The authors and their colleagues capitalized on new technologies that can sequence long segments of DNA. Instead of preparing and analyzing small pieces of DNA, they used a method that leaves DNA molecules largely intact. These large DNA molecules were then analyzed by two different instruments. Each of them generates very long DNA sequences – something previous instruments could not accomplish.
After analyzing the human X chromosome in this fashion, Phillippy and his team used their newly developed computer program to assemble the many segments of generated sequences. Miga’s group led the effort to close the largest remaining sequence gap on the X chromosome, the roughly 3 million bases of repetitive DNA found at the middle portion of the chromosome, called the centromere.
There is no “gold standard” for researchers to critically evaluate the accuracy of assembling such highly repetitive DNA sequences. To help confirm the validity of the generated sequence, Miga and her collaborators performed several validation steps.

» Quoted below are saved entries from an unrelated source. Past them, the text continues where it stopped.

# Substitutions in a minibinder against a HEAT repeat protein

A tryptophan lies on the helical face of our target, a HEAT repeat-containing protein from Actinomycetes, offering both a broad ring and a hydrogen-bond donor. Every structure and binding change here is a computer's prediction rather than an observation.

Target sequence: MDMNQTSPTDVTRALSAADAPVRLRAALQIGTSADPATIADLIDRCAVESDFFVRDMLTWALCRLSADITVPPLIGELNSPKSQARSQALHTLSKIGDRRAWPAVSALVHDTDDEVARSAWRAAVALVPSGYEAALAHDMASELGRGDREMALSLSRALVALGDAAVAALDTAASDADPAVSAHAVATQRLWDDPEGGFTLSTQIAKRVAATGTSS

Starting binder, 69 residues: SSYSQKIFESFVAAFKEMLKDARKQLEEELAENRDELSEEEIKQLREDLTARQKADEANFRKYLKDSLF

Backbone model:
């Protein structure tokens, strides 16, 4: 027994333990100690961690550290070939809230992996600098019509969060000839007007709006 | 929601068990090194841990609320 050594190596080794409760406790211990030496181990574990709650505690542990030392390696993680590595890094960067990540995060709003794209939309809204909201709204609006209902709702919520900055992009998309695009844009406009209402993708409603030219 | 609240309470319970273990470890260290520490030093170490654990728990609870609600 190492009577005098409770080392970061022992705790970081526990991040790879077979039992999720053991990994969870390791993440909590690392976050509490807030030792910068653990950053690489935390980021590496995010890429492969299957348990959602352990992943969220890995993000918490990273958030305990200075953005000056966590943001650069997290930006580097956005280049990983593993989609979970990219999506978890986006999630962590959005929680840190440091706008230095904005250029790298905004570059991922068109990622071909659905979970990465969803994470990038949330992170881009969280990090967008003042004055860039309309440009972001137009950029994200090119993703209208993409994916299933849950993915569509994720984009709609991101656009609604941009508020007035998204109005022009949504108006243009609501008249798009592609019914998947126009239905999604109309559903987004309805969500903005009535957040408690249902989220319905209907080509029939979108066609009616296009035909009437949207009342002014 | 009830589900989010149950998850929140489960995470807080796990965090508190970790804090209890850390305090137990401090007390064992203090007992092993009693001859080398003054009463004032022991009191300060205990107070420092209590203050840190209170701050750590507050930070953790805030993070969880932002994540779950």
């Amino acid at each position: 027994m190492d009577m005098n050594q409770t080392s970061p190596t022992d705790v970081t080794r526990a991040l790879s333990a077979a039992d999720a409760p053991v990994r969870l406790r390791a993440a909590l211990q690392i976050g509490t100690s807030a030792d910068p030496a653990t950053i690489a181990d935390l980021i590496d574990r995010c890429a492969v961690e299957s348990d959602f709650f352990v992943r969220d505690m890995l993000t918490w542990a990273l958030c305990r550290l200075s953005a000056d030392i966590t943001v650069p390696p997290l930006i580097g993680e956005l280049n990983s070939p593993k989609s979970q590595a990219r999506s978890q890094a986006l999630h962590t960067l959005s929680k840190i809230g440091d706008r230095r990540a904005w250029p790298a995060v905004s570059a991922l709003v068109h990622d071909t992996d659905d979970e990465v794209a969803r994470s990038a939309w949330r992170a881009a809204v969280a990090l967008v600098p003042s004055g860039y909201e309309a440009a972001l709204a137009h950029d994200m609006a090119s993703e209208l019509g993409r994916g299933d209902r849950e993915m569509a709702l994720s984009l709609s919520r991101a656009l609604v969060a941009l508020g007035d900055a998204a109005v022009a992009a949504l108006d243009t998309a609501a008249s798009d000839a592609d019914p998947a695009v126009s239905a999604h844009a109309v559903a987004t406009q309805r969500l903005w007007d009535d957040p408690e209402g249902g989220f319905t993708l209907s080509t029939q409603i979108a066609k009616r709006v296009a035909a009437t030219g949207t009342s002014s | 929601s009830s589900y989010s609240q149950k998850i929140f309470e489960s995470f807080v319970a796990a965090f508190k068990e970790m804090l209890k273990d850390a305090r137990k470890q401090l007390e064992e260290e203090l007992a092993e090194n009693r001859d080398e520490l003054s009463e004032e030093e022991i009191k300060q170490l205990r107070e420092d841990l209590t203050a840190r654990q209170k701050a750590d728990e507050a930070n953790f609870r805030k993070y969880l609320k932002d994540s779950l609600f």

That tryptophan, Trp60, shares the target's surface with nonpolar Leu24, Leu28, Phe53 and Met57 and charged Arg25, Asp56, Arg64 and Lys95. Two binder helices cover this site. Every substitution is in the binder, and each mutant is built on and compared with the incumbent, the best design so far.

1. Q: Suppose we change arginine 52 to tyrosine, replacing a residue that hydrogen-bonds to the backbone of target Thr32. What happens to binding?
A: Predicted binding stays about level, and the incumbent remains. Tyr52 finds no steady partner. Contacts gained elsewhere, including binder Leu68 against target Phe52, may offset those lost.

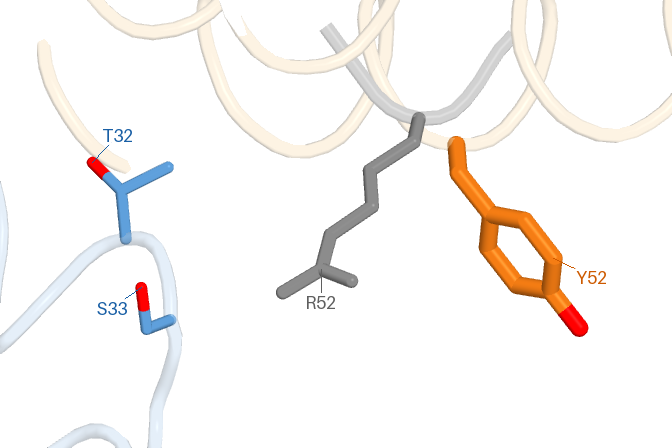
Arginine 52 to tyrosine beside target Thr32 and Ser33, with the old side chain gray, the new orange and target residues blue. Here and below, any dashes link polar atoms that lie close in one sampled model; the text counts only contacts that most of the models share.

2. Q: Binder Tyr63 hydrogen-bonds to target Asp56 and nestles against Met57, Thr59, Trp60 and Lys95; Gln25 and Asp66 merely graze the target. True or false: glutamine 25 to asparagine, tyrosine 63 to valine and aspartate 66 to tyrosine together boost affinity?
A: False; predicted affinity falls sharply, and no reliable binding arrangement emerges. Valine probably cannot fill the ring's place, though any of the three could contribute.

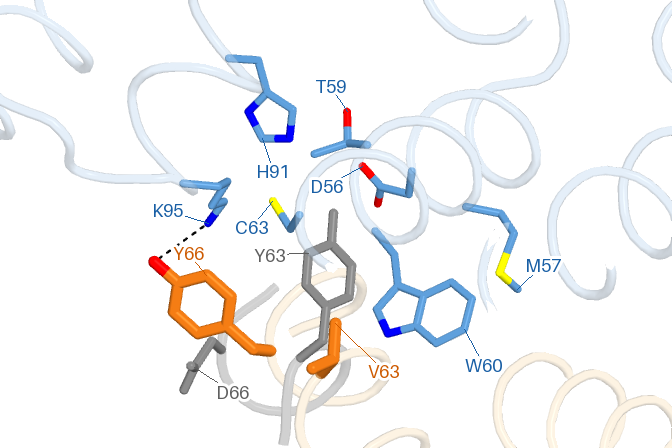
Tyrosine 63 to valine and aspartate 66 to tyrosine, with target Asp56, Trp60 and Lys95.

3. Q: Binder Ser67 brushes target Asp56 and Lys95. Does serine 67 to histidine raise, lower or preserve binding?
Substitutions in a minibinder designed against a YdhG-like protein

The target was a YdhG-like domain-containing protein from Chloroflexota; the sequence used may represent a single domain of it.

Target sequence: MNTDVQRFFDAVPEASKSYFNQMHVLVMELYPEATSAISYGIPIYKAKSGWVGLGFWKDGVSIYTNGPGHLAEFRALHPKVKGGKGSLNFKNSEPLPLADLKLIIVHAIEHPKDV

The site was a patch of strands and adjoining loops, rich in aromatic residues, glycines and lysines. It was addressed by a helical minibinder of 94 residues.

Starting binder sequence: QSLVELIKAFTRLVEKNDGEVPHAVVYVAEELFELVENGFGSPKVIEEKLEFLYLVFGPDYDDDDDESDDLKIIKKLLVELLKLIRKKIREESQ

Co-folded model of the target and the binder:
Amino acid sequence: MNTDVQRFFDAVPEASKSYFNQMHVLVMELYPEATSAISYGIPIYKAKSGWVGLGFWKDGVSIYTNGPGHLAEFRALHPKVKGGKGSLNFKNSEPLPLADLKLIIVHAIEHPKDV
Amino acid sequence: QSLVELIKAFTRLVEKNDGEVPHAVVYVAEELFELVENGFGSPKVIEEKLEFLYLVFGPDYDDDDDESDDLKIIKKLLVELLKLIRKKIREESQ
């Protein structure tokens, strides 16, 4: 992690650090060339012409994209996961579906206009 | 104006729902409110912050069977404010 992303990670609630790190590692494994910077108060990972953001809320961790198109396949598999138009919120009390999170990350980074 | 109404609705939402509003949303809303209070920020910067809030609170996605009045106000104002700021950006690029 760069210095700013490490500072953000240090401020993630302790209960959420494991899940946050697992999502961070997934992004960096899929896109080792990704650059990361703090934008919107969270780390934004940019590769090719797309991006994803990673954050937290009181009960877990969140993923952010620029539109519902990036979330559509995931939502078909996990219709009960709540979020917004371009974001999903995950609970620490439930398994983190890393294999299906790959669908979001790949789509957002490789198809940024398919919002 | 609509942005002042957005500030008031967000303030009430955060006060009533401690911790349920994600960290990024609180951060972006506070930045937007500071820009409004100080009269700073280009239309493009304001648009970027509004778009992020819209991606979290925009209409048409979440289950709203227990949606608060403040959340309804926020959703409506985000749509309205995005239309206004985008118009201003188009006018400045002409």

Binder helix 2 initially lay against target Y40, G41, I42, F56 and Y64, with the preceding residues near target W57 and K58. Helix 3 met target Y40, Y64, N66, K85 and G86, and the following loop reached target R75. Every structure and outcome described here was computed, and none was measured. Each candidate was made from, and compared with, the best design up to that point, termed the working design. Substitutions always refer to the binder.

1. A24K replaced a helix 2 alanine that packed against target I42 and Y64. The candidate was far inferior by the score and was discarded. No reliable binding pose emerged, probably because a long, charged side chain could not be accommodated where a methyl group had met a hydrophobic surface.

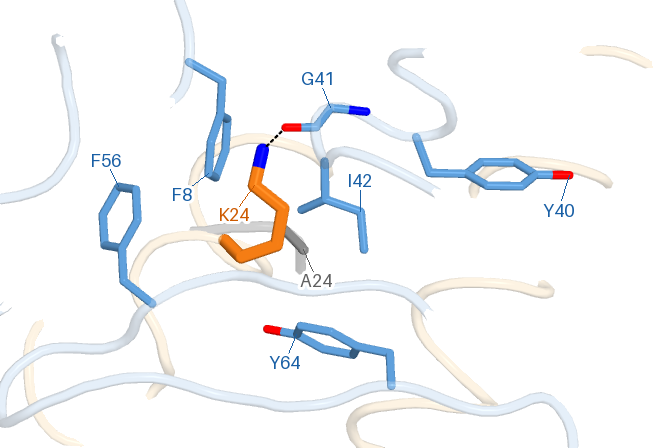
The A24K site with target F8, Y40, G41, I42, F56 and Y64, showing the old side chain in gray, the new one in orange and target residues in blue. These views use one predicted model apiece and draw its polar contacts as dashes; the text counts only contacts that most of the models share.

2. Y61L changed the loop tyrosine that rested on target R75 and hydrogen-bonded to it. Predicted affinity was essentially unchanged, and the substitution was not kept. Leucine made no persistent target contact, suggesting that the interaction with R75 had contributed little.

“We have never actually seen these sequences before in our genome, and do not have many tools to test if the predictions we are making are correct. This is why it is important to have specialists in the genomics community weigh in and ensure the final product is high-quality,” Miga said.
The effort is part of a broader initiative by the Telomere-to-Telomere (T2T) consortium, partially funded by NHGRI. The consortium aims to generate a complete reference sequence of the human genome.
The T2T consortium is continuing its efforts with the remaining human chromosomes, aiming to generate a complete human genome sequence this year.
“We don’t yet know what we’ll find in the newly uncovered sequences. It is the exciting unknown of discovery. This is the era of complete genome sequences, and we are embracing it wholeheartedly,” Phillippy said.
Potential challenges remain. Chromosomes 1 and 9, for example, have repetitive DNA segments that are much larger than the ones encountered on the X chromosome.
“We know these previously uncharted sites in our genome are very different among individuals, but it is important to start figuring out how these differences contribute to human biology and disease,” Miga said. Both Phillippy and Miga agree that enhancing sequencing methods will continue to create new opportunities in human genetics and genomics.
In another recent development, researchers published a complete sequence of chromosome eight (8)—the first non-sex chromosome to be sequenced completely. The team identified the 2.3% of chromosome 8’s dark genes with long-read instruments from Oxford Nanopore Technologies and Pacific Biosciences. Unlike short-read platforms, the more expensive long-read platforms can sequence ‘hard-to-read’ areas of the genome.
Phillippy and his team used the Oxford Nanopore Technologies MinION sequencer, which sequences DNA by detecting the change in current flow as single molecules of DNA pass through a tiny hole (a “nanopore”) in a membrane.